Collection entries
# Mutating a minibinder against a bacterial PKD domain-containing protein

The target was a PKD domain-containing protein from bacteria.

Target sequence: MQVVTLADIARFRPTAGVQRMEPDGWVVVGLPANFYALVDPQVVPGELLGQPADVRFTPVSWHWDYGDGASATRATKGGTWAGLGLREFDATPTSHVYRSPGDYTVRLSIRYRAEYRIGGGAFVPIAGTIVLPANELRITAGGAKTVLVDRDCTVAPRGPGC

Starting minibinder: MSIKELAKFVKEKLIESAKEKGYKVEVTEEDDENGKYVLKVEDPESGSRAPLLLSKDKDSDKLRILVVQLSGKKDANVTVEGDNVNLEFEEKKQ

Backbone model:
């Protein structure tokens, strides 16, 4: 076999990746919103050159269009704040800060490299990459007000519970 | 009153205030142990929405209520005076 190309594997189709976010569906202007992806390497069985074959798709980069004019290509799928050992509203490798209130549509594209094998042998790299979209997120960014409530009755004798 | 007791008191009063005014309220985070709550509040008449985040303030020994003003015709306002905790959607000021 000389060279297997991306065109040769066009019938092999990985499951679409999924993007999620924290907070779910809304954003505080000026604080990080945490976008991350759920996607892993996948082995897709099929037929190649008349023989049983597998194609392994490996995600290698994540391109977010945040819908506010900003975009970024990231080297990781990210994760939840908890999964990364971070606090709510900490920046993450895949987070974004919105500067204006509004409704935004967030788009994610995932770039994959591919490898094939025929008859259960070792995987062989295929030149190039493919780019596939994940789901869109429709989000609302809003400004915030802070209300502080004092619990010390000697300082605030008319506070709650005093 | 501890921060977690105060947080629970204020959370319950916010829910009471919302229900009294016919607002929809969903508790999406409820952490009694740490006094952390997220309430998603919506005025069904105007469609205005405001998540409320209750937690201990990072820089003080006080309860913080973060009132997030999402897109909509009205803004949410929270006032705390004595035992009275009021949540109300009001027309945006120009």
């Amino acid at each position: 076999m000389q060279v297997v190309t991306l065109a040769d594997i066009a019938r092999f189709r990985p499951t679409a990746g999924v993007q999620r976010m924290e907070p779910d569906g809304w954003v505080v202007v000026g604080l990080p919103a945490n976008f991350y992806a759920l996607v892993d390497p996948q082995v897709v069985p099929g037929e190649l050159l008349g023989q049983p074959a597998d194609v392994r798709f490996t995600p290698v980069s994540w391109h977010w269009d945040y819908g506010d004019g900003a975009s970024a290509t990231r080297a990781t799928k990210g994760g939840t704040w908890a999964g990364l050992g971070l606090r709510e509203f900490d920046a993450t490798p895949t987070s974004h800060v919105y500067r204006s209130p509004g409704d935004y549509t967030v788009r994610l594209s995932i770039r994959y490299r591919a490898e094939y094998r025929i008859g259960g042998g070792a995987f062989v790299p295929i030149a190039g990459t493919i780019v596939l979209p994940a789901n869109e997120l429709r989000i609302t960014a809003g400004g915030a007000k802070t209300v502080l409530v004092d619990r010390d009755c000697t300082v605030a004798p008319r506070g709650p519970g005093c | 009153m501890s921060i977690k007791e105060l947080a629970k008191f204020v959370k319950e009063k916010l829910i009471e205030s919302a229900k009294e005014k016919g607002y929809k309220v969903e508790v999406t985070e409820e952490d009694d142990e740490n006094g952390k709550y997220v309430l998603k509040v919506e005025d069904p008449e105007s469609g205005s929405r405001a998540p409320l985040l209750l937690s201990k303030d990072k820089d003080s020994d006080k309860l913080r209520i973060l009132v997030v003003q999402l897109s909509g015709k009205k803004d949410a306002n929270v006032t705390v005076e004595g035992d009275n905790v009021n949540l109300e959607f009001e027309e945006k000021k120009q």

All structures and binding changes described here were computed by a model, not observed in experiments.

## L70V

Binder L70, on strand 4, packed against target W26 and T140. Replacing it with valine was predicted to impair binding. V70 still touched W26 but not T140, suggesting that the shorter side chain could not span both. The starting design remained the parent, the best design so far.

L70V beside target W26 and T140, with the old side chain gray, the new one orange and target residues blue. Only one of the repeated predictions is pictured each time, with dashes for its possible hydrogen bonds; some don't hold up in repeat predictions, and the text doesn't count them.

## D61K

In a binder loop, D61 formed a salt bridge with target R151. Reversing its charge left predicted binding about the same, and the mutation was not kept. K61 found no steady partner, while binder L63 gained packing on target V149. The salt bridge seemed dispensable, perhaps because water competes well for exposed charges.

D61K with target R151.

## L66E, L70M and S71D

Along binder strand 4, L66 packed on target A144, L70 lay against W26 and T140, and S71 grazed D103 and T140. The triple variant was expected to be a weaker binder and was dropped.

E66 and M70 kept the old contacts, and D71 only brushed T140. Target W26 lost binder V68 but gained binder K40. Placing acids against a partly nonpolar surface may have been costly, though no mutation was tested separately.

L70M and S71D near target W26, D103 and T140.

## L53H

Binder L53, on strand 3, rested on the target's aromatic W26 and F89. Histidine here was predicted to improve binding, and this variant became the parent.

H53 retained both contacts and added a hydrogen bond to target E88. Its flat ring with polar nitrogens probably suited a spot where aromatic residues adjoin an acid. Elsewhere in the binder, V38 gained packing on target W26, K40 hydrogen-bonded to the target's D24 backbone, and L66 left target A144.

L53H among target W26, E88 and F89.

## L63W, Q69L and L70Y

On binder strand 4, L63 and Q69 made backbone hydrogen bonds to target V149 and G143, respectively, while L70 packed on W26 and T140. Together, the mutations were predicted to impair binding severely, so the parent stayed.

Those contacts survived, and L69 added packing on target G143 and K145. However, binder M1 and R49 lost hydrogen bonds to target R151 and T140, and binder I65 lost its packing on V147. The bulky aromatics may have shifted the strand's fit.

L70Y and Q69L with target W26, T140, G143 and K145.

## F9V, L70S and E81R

---

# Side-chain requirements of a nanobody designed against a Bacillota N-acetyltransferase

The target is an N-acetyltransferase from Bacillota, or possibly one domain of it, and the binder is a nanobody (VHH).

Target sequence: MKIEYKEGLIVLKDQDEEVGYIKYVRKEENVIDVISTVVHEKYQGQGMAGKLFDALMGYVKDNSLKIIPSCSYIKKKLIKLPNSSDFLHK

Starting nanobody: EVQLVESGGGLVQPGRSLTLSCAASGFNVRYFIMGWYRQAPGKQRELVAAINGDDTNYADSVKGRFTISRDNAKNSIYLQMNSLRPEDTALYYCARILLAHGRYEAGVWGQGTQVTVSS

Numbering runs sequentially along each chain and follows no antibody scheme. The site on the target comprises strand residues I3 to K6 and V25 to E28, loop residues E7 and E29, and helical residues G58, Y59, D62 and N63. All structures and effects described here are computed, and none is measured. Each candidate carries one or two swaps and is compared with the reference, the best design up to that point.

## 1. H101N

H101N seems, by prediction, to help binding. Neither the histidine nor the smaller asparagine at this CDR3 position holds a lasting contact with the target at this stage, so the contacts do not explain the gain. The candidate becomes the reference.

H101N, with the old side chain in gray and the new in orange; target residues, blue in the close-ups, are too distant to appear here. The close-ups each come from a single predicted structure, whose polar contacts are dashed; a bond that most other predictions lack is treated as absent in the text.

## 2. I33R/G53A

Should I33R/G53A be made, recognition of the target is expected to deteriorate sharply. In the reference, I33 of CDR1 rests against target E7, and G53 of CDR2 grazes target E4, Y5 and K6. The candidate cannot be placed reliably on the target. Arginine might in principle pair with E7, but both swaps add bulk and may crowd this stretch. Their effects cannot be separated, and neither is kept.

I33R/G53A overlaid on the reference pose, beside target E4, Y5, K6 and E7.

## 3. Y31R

* [Exercise requirements] Which lines above run from the one containing "In a binder" to the one containing "Along binder strand"? Give them again exactly, both ends included.

* [Exercise response]
In a binder loop, D61 formed a salt bridge with target R151. Reversing its charge left predicted binding about the same, and the mutation was not kept. K61 found no steady partner, while binder L63 gained packing on target V149. The salt bridge seemed dispensable, perhaps because water competes well for exposed charges.

D61K with target R151.

## L66E, L70M and S71D

Along binder strand 4, L66 packed on target A144, L70 lay against W26 and T140, and S71 grazed D103 and T140. The triple variant was expected to be a weaker binder and was dropped.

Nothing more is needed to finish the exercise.